Your goal: Taking the line with "Q: What does I101F do in the same loop?" as the first and the line with "A: It is expected to hurt considerably." as the last, set down exactly every line in that range from the entries below, and no more.

+ + + +

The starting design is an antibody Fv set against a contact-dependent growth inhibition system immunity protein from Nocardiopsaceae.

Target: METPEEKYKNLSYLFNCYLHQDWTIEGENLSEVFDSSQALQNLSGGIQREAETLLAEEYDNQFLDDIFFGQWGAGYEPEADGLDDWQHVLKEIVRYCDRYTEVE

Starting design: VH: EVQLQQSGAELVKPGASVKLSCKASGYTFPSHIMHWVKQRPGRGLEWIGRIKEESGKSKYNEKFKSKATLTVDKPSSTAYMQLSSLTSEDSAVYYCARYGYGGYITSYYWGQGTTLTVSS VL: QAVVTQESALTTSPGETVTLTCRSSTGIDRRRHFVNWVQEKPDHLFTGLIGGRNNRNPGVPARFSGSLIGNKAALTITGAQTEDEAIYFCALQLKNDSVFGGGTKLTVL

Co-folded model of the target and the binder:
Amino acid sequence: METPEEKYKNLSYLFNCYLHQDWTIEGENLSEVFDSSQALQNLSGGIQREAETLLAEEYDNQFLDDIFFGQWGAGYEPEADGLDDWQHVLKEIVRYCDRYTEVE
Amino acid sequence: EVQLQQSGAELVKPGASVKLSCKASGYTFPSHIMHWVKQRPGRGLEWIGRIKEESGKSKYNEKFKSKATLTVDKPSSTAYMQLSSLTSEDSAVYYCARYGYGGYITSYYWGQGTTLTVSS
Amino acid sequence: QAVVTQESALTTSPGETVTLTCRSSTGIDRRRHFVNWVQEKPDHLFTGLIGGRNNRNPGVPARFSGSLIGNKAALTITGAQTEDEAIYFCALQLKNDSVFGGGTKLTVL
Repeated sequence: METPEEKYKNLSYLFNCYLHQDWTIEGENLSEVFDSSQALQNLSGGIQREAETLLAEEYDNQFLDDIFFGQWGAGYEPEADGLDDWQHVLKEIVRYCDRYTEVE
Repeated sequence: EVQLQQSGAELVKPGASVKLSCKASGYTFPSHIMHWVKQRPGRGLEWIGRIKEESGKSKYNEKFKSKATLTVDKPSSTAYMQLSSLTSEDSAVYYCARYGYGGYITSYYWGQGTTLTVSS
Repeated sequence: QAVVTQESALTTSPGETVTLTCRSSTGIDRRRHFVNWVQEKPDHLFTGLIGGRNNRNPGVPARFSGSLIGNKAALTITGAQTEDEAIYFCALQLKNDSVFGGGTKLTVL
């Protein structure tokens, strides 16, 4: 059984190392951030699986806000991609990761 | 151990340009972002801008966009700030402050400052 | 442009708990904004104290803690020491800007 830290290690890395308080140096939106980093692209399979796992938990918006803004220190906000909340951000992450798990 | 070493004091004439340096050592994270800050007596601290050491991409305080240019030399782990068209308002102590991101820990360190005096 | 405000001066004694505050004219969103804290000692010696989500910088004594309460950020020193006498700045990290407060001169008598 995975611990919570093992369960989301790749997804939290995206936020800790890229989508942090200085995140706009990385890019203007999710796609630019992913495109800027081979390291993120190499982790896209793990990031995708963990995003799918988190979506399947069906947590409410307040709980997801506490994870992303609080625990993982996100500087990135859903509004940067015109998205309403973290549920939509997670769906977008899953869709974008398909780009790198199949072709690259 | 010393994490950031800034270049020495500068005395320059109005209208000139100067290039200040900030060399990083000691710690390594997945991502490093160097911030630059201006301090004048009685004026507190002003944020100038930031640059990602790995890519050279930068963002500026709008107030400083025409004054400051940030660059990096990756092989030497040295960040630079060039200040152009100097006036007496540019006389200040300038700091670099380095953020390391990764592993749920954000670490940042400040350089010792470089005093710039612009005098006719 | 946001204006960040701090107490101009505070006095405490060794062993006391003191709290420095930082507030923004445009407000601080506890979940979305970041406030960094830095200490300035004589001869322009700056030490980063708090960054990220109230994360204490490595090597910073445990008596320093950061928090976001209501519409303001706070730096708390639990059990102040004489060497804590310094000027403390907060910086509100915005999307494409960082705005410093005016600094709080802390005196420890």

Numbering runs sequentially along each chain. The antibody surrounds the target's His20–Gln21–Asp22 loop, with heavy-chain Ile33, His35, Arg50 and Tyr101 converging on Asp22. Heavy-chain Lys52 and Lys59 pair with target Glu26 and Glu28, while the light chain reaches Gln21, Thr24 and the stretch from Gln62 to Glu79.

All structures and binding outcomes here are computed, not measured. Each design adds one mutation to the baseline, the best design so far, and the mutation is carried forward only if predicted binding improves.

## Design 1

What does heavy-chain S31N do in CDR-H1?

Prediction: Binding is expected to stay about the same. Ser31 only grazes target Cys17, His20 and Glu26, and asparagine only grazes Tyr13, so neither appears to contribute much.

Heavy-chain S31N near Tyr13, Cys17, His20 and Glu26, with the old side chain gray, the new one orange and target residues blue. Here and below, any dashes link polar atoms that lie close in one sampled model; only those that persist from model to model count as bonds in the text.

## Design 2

+ + + +

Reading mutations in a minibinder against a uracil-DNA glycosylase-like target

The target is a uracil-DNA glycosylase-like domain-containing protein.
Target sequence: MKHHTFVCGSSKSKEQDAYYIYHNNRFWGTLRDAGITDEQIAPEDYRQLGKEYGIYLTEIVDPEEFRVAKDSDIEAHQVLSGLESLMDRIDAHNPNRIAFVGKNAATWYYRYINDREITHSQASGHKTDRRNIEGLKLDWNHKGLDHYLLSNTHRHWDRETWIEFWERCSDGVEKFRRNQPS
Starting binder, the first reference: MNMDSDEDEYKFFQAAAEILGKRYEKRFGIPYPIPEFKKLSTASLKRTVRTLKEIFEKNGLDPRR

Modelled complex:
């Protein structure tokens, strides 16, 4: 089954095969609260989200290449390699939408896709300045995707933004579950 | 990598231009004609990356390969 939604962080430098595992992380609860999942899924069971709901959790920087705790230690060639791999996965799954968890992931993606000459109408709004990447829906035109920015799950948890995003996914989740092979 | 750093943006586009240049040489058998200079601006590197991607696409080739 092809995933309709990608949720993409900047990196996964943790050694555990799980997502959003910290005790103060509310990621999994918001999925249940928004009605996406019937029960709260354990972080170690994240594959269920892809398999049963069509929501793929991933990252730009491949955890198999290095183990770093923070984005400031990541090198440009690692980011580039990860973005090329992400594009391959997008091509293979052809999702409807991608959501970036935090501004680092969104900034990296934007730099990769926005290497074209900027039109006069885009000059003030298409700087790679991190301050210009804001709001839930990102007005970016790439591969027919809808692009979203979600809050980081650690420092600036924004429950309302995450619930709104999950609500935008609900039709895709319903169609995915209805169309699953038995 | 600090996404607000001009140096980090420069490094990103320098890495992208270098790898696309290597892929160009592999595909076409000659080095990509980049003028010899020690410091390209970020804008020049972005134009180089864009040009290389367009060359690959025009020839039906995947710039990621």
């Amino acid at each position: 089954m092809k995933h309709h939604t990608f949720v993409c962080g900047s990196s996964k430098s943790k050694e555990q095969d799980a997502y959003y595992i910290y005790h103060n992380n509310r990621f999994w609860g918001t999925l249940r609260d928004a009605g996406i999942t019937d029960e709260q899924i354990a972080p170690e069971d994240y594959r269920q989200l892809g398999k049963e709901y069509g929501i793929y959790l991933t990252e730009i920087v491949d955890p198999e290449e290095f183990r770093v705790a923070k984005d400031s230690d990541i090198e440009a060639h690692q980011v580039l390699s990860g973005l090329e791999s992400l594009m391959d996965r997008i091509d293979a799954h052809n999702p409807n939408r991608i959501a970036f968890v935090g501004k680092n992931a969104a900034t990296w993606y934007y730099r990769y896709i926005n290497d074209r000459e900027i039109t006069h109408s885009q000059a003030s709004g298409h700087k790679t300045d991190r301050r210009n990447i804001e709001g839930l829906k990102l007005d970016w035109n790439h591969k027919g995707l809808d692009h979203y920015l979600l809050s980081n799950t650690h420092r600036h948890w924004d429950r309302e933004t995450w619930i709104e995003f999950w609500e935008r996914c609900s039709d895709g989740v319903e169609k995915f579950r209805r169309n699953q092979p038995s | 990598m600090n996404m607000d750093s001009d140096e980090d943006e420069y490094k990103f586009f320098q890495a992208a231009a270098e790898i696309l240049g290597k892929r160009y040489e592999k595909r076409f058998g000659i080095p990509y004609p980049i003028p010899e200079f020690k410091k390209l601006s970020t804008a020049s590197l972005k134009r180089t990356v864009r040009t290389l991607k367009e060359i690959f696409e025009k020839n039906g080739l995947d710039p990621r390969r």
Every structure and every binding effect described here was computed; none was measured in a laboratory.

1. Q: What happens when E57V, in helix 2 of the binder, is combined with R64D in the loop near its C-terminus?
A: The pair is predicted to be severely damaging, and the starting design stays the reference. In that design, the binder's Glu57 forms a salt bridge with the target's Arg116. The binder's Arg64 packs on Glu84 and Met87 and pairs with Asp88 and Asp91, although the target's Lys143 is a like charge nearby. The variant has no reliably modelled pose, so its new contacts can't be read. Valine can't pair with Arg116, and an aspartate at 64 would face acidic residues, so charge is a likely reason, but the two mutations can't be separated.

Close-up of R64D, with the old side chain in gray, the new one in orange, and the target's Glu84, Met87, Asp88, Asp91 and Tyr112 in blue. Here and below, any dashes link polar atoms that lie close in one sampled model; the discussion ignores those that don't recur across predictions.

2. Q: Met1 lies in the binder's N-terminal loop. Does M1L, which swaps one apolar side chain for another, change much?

+ + + +

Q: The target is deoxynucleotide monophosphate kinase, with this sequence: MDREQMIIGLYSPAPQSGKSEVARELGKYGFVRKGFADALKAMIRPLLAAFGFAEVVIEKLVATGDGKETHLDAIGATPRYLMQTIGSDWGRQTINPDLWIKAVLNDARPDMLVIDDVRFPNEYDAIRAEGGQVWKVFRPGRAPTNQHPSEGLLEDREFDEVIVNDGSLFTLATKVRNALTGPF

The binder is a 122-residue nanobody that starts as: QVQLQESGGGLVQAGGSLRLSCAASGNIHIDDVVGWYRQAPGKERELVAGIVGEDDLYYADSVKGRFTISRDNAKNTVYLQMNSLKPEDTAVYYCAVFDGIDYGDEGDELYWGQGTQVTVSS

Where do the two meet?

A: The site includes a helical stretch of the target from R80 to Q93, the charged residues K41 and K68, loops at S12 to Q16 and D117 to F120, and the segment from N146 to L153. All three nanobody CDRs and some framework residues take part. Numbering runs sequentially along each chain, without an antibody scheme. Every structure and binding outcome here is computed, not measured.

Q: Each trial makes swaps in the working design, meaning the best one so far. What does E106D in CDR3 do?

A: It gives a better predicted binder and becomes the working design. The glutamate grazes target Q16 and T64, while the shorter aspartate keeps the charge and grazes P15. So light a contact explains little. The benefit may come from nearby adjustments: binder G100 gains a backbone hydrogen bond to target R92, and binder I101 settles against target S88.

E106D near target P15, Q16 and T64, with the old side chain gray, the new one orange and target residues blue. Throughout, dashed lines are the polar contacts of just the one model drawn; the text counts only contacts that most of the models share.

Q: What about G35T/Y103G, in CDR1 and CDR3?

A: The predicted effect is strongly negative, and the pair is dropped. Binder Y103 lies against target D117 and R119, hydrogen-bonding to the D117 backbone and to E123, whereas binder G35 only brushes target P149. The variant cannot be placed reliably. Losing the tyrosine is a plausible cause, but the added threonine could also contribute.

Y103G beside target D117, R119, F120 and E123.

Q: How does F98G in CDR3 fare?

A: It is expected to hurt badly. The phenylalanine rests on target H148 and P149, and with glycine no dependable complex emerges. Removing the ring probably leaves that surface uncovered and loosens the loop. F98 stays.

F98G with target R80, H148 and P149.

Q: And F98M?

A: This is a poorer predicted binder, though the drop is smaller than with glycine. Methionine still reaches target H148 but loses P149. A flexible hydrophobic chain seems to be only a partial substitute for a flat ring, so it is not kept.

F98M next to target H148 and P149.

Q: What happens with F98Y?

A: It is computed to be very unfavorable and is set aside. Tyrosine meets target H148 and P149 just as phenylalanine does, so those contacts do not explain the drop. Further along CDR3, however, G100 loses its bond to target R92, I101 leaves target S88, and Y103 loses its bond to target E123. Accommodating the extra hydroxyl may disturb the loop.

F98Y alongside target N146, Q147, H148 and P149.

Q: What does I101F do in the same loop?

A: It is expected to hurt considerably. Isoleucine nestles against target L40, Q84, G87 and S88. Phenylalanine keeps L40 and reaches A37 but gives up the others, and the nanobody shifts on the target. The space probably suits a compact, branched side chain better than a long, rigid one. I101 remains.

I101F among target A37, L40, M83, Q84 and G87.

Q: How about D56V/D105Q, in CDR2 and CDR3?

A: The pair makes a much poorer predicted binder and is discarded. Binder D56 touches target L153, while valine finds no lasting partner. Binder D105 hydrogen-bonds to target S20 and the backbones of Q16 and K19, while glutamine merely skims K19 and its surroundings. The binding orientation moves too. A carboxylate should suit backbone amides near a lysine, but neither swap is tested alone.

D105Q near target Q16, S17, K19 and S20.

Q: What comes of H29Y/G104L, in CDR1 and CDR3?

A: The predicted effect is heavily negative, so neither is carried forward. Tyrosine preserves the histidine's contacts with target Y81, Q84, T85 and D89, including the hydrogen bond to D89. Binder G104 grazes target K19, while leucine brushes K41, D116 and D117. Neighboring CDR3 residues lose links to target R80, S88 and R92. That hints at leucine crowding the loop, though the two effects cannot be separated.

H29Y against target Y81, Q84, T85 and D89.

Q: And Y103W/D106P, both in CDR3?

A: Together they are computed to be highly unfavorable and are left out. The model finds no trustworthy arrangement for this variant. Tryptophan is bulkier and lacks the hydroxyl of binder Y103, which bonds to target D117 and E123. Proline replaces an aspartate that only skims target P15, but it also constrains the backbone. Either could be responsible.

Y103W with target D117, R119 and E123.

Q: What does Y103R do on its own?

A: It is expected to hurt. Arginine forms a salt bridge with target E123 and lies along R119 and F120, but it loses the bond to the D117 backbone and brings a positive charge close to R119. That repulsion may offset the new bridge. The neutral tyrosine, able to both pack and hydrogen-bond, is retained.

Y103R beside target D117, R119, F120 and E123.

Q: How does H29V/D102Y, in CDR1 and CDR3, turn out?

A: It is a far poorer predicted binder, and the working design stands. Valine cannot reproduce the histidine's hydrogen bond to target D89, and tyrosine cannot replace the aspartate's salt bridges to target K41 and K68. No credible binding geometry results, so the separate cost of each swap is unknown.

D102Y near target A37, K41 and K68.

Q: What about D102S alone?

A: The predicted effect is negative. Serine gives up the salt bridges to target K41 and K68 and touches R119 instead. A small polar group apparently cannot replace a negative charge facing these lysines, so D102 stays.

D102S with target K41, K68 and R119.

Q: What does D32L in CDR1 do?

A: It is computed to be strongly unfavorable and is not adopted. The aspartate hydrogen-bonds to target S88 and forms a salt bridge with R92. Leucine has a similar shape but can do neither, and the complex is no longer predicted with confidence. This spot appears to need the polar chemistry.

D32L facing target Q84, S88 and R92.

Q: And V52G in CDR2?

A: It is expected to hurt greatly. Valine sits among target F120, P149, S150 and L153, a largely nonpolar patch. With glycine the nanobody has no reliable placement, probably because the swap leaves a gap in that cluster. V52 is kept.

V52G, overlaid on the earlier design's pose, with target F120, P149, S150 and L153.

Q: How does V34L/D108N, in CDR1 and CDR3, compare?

+ + + +

Answer space:
Q: What does I101F do in the same loop?

A: It is expected to hurt considerably. Isoleucine nestles against target L40, Q84, G87 and S88. Phenylalanine keeps L40 and reaches A37 but gives up the others, and the nanobody shifts on the target. The space probably suits a compact, branched side chain better than a long, rigid one. I101 remains.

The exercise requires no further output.